-- ACTIVITY --
Exactly the lines from the start of the data below through the line containing "The target sequence" must be returned, and no others.

*** Opening WORKING DATA ***

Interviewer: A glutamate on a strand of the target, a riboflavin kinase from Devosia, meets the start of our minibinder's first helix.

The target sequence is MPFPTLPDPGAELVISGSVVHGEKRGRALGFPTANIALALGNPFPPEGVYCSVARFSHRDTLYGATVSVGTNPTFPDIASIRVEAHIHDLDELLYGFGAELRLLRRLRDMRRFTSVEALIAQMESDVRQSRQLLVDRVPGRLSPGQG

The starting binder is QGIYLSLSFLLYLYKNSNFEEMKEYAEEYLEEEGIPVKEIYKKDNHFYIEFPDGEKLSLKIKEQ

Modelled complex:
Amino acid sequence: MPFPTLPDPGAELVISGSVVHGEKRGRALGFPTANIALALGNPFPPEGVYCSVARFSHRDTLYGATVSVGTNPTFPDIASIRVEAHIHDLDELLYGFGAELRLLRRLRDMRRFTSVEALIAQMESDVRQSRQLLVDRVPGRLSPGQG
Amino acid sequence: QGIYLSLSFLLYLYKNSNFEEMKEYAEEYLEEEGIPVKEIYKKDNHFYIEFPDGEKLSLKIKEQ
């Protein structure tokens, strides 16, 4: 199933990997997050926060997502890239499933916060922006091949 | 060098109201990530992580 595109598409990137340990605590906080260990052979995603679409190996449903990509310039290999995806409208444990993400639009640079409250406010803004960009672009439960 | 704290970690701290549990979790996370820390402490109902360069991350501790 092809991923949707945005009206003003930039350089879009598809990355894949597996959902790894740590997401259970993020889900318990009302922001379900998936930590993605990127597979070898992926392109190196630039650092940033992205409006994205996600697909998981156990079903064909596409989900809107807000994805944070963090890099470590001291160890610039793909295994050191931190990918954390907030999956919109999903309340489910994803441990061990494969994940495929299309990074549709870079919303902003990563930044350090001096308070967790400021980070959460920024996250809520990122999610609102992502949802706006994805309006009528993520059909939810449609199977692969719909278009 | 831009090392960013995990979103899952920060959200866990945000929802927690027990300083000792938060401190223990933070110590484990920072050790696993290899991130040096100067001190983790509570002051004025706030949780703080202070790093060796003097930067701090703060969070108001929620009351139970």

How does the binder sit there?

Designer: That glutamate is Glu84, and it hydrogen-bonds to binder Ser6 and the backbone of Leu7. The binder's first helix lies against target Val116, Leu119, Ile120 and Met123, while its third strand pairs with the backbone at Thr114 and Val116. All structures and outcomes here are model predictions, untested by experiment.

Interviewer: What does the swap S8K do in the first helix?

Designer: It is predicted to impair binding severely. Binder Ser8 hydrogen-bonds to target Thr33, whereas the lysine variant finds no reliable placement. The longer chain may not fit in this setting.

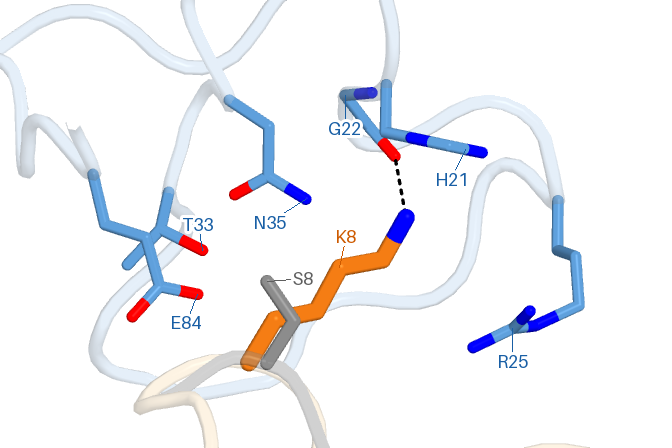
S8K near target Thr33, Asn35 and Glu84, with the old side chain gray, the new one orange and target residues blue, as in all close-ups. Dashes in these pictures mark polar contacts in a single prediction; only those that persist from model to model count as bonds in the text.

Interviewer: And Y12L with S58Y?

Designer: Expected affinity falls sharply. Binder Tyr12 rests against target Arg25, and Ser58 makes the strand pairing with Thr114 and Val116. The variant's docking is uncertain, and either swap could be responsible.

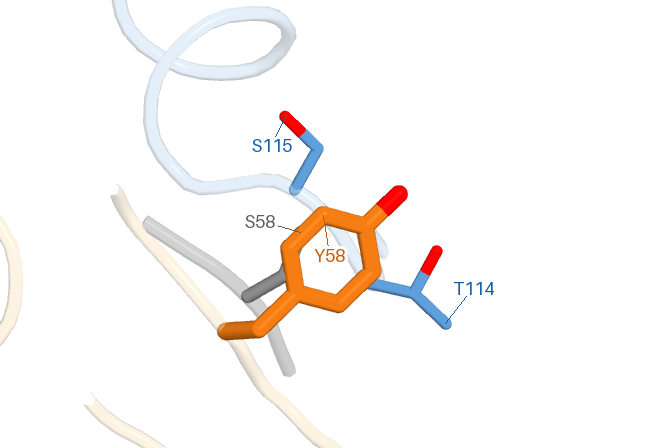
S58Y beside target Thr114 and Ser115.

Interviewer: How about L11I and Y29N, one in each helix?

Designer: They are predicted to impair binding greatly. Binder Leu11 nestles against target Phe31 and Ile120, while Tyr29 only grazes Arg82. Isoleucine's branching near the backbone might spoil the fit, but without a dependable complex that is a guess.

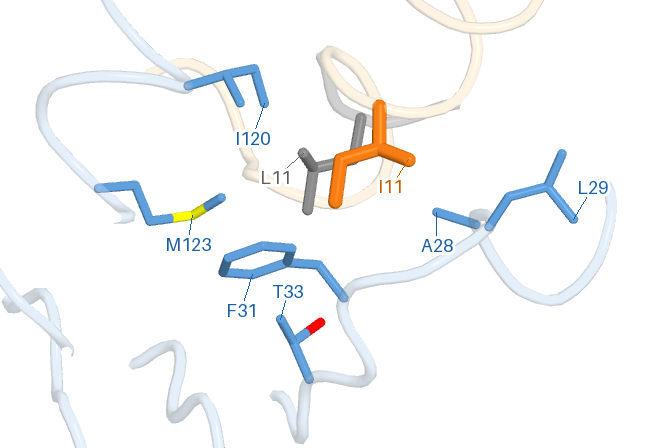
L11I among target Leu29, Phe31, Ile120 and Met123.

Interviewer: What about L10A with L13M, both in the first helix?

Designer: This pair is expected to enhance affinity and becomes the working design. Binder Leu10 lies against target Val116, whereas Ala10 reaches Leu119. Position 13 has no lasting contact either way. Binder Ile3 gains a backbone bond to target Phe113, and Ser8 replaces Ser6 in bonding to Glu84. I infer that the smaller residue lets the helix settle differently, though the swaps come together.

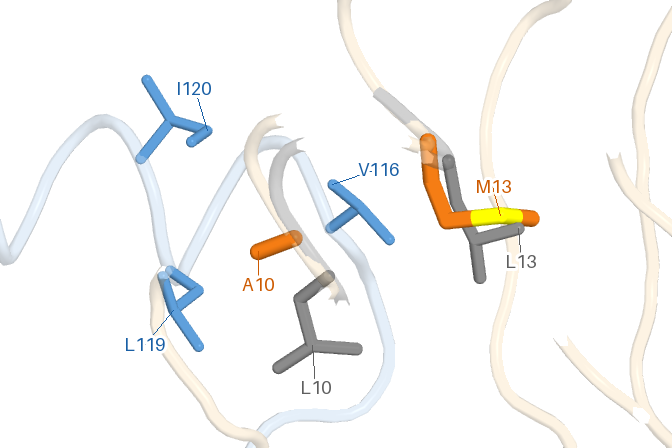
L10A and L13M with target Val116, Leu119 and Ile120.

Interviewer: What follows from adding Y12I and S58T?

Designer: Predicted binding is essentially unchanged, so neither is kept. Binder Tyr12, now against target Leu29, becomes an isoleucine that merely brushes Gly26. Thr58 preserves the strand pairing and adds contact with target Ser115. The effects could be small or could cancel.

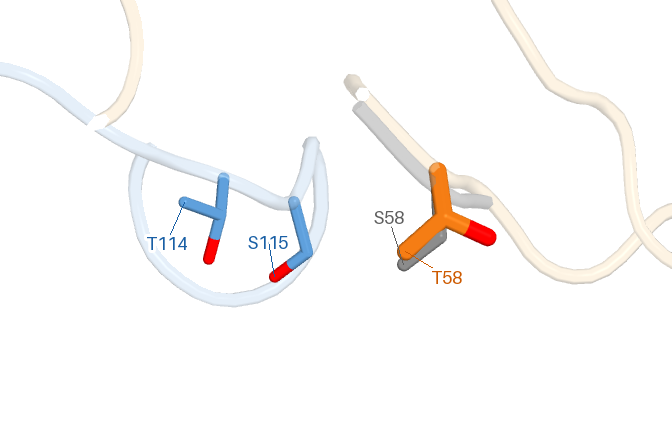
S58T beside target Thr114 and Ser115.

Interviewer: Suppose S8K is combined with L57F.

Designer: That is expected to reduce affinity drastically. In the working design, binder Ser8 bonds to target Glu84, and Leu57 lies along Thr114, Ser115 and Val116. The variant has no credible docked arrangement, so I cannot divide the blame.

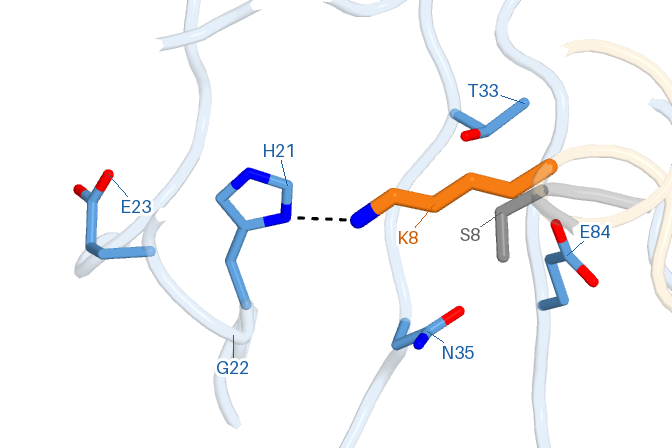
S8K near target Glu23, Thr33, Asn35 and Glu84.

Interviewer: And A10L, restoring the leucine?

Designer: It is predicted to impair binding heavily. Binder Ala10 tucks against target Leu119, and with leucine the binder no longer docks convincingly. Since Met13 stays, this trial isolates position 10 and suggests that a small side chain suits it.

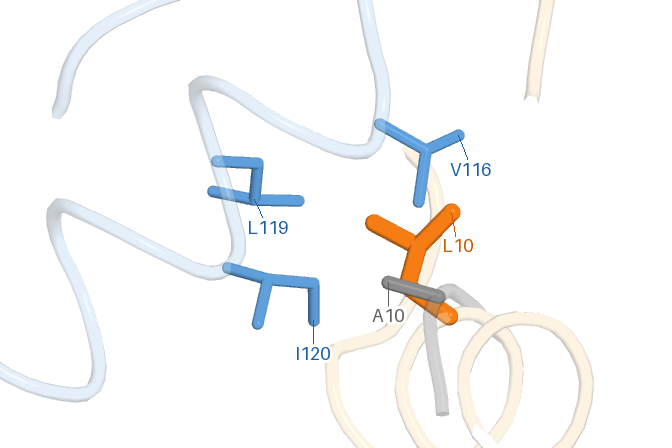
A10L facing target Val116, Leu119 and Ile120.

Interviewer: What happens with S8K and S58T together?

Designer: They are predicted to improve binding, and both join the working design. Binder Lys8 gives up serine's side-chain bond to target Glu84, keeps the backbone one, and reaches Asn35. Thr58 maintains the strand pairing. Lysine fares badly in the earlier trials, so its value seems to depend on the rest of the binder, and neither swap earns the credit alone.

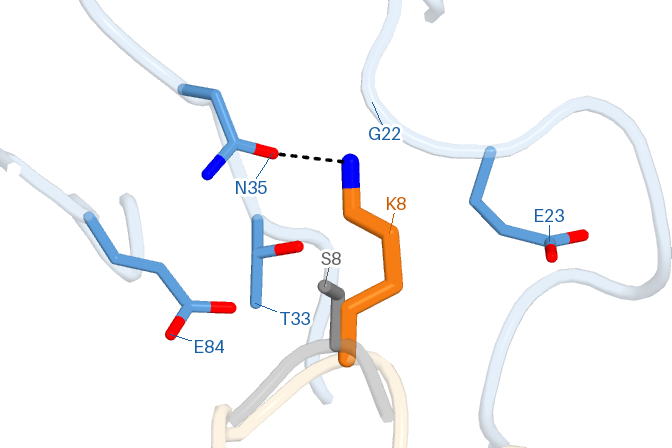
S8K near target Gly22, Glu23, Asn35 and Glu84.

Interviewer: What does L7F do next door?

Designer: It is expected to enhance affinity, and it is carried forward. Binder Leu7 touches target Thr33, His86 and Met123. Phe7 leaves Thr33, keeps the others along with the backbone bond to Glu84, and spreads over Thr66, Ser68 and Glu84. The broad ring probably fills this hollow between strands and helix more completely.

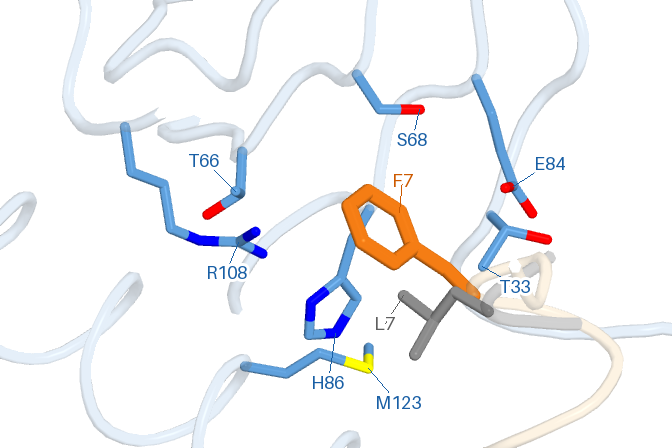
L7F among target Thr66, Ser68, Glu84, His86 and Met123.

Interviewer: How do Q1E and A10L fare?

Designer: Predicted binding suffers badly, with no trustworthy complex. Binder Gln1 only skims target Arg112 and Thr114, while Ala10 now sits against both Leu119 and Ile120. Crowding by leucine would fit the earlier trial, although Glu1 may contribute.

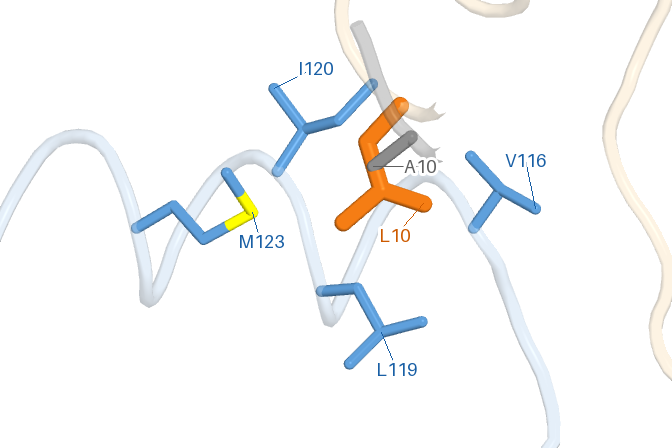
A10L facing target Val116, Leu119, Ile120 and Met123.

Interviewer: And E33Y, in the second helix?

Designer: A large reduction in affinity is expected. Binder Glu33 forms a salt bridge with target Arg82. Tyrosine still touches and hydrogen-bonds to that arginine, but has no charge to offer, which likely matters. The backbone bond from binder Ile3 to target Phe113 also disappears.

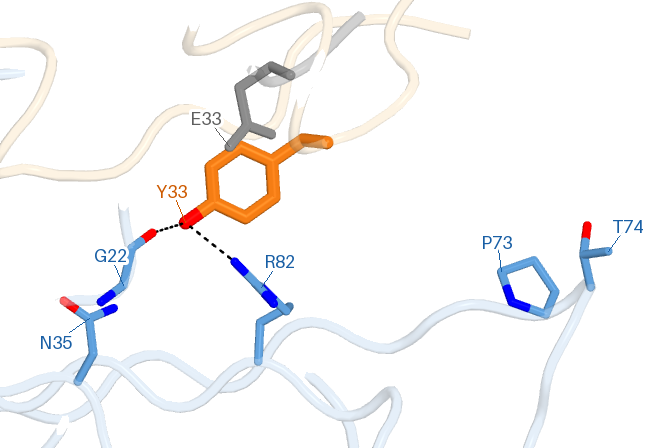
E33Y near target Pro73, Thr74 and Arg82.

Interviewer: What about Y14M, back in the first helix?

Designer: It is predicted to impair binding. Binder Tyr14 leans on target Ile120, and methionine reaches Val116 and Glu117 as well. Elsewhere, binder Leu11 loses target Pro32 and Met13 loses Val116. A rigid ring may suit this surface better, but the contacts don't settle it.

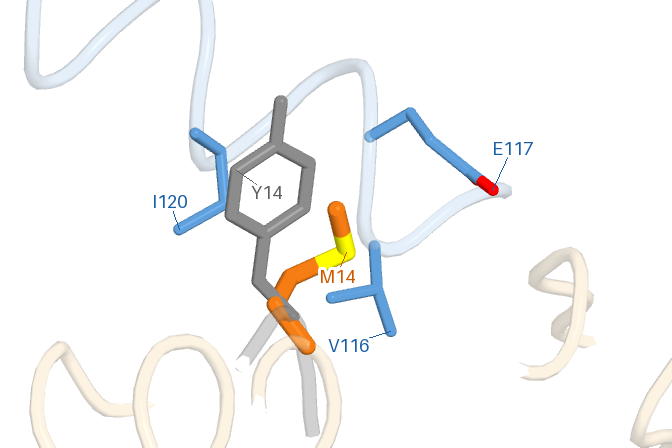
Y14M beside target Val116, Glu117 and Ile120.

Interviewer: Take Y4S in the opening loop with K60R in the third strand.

*** Closing WORKING DATA ***

-- WRITTEN RESPONSE --
Interviewer: A glutamate on a strand of the target, a riboflavin kinase from Devosia, meets the start of our minibinder's first helix.

The target sequence is MPFPTLPDPGAELVISGSVVHGEKRGRALGFPTANIALALGNPFPPEGVYCSVARFSHRDTLYGATVSVGTNPTFPDIASIRVEAHIHDLDELLYGFGAELRLLRRLRDMRRFTSVEALIAQMESDVRQSRQLLVDRVPGRLSPGQG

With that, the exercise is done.